I finally got around to reading the book this past week. I've been doing a lot of heavy reading lately and needed to give my brain a bit of a break and figured this read would be the perfect distraction.
This isn't the first book I've read by Marian Keyes. She has a tendency to really jam-pack her stories and this book was no exception; it's over 700 pages long. I really like her writing style. I just throw on my Irish accent (in my head -- like I'd embarrass myself by saying it out loud where people could potentially hear me) and jump right into the story.
This book is written in the voice of four women.
First we have Lola, the woman who opens up the book. She just found out through the media that her boyfriend (an esteemed politician named Paddy) is getting married. To someone else. Obviously she goes through all of the expected emotions and behaviours, including stalking. I'll admit this: her voice was hard to read. It was very detached and improper and would it kill you to speak in a complete sentence kind of style.

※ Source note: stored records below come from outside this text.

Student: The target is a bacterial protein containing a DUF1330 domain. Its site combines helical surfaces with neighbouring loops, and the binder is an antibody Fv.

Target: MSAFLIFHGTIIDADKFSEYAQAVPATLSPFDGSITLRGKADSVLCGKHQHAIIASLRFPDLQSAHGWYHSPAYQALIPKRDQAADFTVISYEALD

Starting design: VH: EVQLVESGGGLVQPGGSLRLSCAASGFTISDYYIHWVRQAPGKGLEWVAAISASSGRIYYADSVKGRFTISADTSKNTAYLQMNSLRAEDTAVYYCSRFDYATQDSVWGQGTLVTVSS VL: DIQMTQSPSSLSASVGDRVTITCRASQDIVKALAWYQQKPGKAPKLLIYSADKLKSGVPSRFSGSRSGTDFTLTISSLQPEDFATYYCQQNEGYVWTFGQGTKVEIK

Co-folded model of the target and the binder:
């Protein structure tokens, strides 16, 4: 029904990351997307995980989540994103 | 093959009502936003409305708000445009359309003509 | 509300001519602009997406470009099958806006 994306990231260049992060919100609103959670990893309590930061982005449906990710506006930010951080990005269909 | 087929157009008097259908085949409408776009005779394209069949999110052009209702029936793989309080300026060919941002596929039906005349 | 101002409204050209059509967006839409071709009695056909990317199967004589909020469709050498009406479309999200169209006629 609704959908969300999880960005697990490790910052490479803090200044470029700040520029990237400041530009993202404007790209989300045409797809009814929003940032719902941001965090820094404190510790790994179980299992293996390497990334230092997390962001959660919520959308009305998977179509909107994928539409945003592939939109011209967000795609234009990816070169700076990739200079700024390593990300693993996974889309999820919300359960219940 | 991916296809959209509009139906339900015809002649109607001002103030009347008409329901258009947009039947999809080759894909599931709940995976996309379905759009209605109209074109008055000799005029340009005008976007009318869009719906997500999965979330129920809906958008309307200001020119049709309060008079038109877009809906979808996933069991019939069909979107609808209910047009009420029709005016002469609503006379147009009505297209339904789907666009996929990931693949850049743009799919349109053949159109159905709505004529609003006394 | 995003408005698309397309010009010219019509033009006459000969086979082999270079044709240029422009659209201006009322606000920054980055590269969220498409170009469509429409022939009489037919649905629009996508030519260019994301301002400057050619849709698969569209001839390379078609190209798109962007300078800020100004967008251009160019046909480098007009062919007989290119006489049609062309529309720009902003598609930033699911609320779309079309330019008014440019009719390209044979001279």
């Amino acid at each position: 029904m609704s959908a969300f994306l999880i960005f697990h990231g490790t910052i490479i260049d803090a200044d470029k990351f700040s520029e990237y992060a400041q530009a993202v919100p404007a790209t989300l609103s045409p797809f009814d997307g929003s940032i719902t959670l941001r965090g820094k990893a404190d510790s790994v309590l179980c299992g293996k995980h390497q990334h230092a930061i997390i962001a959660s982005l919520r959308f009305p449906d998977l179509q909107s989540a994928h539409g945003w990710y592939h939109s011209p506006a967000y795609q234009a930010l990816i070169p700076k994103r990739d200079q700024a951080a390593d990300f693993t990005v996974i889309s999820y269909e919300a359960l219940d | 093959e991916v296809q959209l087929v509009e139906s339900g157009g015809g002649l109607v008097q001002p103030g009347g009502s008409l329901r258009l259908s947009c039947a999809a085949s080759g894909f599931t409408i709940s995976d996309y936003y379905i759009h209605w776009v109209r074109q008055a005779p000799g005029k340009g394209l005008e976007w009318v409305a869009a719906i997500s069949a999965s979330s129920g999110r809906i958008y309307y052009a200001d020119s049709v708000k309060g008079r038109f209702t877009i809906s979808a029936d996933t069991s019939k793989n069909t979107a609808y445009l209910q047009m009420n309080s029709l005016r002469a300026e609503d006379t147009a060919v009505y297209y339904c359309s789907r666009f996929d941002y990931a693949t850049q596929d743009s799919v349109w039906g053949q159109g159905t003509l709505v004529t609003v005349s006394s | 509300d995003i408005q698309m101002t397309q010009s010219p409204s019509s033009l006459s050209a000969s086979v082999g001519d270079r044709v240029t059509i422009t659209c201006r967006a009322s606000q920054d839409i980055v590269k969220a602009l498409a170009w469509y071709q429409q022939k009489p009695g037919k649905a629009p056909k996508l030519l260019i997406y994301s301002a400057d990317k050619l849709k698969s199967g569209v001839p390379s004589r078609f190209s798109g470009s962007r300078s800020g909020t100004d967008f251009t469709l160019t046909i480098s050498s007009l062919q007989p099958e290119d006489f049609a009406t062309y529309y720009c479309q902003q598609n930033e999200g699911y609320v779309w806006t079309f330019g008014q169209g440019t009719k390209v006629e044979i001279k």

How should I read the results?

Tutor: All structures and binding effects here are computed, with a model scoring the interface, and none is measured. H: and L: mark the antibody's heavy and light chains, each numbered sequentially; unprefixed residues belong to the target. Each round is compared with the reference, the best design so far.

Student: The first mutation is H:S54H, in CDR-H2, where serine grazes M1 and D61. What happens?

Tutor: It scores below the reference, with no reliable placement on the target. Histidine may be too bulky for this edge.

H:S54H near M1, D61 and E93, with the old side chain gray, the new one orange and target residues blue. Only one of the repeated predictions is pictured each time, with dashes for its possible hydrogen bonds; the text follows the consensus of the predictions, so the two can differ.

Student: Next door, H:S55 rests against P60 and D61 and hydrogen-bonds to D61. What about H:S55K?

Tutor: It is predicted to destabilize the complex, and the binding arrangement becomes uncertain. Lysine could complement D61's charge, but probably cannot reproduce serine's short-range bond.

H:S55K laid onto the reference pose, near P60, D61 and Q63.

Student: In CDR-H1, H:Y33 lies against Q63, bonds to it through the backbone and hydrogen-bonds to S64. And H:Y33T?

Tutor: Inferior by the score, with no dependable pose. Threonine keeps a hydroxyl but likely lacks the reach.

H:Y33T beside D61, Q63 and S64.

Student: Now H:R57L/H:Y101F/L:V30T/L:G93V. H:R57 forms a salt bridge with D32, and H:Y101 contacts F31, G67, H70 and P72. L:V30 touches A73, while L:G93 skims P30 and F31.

I damn near wrote a letter to the editor to alert them of all the grammatical errors in case a newer edition came into print.

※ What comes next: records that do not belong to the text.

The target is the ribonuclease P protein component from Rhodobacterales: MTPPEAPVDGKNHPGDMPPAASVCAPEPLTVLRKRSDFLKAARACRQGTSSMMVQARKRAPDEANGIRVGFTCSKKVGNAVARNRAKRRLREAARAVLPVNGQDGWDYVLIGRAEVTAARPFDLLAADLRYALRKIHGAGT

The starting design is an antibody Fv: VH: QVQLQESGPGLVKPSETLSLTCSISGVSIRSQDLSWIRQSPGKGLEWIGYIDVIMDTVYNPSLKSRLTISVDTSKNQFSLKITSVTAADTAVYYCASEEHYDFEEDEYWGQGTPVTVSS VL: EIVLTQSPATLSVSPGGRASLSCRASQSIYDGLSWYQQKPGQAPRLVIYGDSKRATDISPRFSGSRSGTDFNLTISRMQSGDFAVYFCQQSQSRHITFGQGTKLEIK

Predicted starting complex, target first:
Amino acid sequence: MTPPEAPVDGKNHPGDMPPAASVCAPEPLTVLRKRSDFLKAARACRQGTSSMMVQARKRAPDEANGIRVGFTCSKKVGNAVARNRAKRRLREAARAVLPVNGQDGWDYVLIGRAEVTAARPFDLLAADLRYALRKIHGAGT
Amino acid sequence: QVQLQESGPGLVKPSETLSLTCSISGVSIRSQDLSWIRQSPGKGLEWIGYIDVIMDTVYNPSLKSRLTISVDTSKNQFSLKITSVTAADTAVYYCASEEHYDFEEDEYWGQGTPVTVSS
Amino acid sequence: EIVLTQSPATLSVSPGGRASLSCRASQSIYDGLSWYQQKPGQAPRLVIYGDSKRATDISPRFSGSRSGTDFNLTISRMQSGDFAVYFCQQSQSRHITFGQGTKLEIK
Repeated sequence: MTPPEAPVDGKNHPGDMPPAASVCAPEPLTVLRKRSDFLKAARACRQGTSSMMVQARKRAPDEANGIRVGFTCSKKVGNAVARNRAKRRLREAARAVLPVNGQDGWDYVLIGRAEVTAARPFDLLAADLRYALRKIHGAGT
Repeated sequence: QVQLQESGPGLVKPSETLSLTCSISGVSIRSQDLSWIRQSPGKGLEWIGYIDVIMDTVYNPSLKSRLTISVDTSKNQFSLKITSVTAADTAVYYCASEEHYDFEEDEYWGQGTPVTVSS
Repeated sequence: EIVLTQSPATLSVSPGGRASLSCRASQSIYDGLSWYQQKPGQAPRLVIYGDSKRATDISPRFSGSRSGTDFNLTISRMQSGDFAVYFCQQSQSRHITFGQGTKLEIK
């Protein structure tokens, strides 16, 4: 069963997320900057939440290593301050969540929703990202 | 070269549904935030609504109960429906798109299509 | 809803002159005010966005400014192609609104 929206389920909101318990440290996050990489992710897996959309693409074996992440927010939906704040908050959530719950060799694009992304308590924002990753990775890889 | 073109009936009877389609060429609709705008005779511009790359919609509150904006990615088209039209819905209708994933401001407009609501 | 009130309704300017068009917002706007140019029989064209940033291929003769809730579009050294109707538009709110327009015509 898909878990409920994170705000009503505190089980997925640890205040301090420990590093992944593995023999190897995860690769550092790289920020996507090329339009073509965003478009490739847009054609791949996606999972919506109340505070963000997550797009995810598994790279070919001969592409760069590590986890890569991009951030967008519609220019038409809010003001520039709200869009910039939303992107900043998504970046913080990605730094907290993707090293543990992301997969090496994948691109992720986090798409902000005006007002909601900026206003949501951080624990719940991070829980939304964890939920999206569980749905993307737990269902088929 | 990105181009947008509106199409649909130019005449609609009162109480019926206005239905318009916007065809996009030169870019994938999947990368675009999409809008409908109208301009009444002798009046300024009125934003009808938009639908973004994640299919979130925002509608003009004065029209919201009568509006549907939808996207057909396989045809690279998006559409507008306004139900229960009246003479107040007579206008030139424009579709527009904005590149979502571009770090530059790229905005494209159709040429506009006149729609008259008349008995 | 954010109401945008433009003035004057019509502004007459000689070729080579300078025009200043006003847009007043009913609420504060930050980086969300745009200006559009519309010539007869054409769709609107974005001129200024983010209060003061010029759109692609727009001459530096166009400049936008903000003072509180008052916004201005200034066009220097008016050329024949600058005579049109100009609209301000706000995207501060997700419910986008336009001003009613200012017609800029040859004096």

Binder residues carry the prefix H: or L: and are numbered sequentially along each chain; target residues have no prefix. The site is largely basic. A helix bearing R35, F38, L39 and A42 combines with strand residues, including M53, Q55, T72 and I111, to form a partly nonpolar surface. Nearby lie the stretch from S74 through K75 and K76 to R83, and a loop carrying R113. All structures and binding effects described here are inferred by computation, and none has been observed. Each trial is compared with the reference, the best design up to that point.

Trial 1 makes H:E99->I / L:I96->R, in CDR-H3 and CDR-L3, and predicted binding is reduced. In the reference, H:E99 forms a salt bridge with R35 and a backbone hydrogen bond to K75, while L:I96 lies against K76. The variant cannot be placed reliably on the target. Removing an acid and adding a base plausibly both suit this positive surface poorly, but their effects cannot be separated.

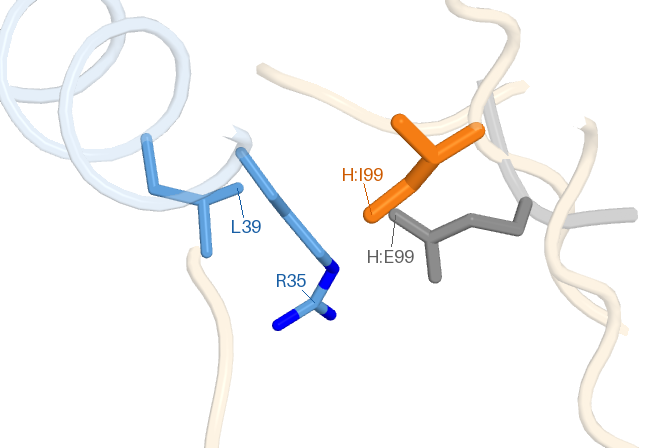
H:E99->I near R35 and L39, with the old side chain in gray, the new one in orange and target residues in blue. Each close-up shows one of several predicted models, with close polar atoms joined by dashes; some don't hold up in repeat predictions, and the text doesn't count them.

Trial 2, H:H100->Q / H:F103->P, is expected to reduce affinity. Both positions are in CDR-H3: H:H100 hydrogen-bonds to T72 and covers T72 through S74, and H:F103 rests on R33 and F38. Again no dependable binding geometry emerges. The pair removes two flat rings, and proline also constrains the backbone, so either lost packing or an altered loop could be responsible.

I'm glad I saved myself the embarrassment, because we finally move on to the voices of the three other women who speak in complete (albeit psychotic) sentences.

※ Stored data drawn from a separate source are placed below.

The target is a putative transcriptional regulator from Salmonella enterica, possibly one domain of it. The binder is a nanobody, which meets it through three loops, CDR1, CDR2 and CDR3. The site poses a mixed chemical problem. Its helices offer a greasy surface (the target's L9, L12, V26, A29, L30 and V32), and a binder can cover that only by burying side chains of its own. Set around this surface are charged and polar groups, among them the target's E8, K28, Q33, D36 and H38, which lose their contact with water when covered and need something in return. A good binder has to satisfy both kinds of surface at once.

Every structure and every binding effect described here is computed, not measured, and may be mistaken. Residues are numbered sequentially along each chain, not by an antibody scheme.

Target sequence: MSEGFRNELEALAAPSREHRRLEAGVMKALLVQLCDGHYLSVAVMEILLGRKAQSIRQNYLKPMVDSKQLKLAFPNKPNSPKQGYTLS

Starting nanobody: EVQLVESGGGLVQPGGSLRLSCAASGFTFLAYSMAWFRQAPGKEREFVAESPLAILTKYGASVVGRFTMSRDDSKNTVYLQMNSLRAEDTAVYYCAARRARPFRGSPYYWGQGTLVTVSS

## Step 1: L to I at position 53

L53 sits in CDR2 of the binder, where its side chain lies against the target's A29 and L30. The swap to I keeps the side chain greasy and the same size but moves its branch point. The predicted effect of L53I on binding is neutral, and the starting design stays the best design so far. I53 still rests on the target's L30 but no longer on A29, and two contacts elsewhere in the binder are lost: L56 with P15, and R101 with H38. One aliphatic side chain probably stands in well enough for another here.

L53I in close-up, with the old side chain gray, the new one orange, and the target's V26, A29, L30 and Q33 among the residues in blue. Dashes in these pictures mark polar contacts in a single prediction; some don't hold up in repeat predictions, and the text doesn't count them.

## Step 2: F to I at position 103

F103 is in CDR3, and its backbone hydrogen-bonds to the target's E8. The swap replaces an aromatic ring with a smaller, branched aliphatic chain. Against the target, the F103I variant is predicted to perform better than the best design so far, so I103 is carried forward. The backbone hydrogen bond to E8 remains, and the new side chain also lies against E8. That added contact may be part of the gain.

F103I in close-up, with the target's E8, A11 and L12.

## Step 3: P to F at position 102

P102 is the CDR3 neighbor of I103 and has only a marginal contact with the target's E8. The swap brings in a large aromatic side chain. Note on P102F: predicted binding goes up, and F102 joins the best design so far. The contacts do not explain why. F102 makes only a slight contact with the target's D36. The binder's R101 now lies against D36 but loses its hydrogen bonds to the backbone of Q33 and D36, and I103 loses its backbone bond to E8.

Meet Grace, Marnie and Alicia. These three ladies knew Paddy when he was a cocky teenager, but he still strikes a chord with all three of them.
Here's some of the story to get you intrigued enough to buy the book:
Paddy is this great-looking, charismatic politician. He's also an asshole. The fact that he's a politician should have tipped you off to that fact. We don't find out he's an asshole until about the middle of the book. He dated Lola while getting engaged to Alicia. Alicia was friends with Paddy (and Grace and Marnie) when they were all in high school and Paddy dated Marnie. Grace was also interested in Paddy, but he wound up with Marnie. Grace's twin sister. Got all that?
Without giving too much away, this book touches upon issues of alcoholism, rape, physical and emotional abuse and cross-dressing. I'm sure I missed something in there. You're probably thinking, how could this be a light chic-literature read when these massive issues are playing a role? My answer is your guess is as good as mine. It just is.
Keyes has a way with words that literally will grip you and hold you tight until you read the final word on the final page. Like I said, it took awhile for me to get into the book and fully understand everyone's roles, but once I did, I could not stop reading. It was funny and endearing and in the end, like every good chic-literature novel, the good guys win.